胡天賜跑過來問道:“先生您不會又餓了吧?你怎麼老餓呢?會不是身體有什麼毛病了呢?”
穀子旭回道:“是啊,身體內耗太大,”六意耗損嚴重,故而傷脾,脾虛嚴重就會引發胃部變化,胃部釋放的訊號就是,主人我餓了,我這裡空嘮嘮的需要你快速的給我加油,加能量。”

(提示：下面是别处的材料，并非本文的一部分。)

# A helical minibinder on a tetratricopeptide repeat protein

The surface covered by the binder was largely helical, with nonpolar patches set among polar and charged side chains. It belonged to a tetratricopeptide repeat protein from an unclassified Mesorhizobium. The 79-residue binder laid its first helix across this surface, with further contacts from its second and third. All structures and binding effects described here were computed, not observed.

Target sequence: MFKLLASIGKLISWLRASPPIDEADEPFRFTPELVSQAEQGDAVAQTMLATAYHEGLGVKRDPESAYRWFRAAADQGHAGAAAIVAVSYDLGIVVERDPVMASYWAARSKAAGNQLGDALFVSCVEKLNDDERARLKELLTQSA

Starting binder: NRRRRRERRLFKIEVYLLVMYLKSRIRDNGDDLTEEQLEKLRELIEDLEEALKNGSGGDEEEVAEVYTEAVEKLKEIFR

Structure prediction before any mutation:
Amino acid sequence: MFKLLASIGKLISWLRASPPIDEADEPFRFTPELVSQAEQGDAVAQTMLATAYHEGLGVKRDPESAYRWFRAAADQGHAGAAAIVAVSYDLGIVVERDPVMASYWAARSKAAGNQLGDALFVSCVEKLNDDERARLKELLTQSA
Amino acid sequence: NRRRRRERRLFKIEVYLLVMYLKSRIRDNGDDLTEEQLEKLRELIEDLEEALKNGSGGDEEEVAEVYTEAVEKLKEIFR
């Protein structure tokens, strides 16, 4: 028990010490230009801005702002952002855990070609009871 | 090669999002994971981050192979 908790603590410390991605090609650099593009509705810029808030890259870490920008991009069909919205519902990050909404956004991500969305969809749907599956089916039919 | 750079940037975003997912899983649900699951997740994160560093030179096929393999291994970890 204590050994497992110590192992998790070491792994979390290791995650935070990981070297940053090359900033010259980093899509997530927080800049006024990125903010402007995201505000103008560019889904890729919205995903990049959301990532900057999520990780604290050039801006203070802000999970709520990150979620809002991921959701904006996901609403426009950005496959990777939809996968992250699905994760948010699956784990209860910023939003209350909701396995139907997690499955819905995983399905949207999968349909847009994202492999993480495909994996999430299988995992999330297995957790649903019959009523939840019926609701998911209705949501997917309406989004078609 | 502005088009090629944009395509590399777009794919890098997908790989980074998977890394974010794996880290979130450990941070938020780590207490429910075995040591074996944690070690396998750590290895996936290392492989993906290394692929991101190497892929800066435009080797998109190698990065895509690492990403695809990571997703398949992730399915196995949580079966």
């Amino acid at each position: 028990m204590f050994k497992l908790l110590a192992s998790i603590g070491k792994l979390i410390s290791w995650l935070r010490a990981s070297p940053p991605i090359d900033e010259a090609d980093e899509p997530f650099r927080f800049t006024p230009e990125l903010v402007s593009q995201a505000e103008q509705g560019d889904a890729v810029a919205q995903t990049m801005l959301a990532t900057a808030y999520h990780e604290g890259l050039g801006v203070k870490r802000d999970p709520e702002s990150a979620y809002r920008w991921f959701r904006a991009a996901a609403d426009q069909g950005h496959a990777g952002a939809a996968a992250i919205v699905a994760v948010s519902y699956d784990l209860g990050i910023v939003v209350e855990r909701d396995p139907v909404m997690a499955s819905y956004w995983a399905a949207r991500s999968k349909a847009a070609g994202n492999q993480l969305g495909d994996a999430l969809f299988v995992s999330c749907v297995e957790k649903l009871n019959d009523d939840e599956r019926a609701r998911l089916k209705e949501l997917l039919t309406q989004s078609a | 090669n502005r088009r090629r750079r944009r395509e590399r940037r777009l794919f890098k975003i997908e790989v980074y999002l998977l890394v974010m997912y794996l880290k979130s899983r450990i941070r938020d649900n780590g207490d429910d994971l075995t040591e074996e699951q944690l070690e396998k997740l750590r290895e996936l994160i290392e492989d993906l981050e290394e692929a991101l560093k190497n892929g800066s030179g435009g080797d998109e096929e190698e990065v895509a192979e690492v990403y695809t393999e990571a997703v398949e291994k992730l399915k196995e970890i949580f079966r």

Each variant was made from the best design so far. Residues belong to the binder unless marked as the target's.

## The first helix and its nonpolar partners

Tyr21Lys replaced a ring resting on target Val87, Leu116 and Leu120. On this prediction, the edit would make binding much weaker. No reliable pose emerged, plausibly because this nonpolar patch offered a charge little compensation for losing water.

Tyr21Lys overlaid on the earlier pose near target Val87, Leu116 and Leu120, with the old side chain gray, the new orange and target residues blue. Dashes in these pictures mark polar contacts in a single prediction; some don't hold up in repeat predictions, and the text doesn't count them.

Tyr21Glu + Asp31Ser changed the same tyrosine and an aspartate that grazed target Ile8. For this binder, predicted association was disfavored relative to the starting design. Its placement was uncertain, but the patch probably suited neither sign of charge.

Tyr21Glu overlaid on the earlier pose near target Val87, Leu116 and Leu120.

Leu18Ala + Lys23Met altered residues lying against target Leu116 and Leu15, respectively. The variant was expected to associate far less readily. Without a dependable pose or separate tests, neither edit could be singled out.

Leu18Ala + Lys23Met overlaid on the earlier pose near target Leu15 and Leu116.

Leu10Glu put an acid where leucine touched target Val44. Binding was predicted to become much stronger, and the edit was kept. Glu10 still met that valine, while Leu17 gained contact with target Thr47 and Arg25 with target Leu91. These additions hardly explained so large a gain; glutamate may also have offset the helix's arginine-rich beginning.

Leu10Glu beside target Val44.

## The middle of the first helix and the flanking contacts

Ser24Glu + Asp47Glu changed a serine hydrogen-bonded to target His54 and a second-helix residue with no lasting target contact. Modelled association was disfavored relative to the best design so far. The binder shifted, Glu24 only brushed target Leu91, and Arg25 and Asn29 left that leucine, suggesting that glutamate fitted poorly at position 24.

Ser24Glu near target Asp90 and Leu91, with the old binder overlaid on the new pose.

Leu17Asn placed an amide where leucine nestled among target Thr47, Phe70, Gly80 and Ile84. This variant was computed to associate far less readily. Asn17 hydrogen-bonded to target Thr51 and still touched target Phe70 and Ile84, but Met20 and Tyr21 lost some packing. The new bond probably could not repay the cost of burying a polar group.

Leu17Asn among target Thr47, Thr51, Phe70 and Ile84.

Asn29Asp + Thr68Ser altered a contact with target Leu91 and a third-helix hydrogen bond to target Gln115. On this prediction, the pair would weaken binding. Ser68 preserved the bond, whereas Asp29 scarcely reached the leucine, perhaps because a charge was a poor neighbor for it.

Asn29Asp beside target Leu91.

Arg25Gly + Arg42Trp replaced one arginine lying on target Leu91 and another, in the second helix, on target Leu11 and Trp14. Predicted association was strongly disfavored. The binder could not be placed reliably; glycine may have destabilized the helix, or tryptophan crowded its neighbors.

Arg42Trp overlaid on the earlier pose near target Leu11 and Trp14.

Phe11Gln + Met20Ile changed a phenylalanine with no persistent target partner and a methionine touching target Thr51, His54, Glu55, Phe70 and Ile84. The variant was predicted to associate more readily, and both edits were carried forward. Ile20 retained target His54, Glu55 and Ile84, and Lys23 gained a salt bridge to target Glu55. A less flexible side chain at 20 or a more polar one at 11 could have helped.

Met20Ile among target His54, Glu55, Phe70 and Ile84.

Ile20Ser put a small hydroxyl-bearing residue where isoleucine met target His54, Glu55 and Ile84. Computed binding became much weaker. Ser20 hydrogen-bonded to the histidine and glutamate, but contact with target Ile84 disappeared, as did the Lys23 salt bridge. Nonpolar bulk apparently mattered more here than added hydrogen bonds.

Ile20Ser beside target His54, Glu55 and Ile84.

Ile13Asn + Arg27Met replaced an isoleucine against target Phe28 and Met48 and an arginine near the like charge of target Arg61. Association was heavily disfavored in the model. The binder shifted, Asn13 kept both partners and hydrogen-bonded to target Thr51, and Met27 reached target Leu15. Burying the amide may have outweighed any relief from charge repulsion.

胡天賜聽穀子旭這麼說完話,笑的手舞足蹈:“先生啊,您是在演喜劇麼,而且還是自導自演,您也太幽默了吧?老爹我這回站在我娘這邊,沒有站錯隊伍吧,先生善良而且幽默。”胡嘯天嗯嗯嗯的回著話,一面往湯碗裡成魚湯,還有小雞燉蘑菇,穀子旭把嘴揪到一塊,做了一個解饞式,把胡天賜的小丈夫樂的眼淚都下來了,她回頭看了一眼付仁貴說了句:“老付美酒配佳餚,咱們一家人喝兩盅,不過你們和白酒,我喝紅酒啊,喝多了就統一呼呼大睡,愛誰是誰,都一邊歇著去,人生苦短鬚盡歡,整天拼命的幹呀幹,沒完到了事不勝其煩。”
付仁貴走到酒櫃的邊上拿了兩瓶白酒,一瓶紅酒過來,那隻笑著的小狐狸連忙跑過去幫著拿酒杯和瓶起子,大家舉杯愉快的喝起酒來,她們杯來盞去的喝得正歡,付仁貴的手機響了起來,是範老三的電話,穀子旭告訴她你就說先生還在睡覺,你們再過一小時來我家吧。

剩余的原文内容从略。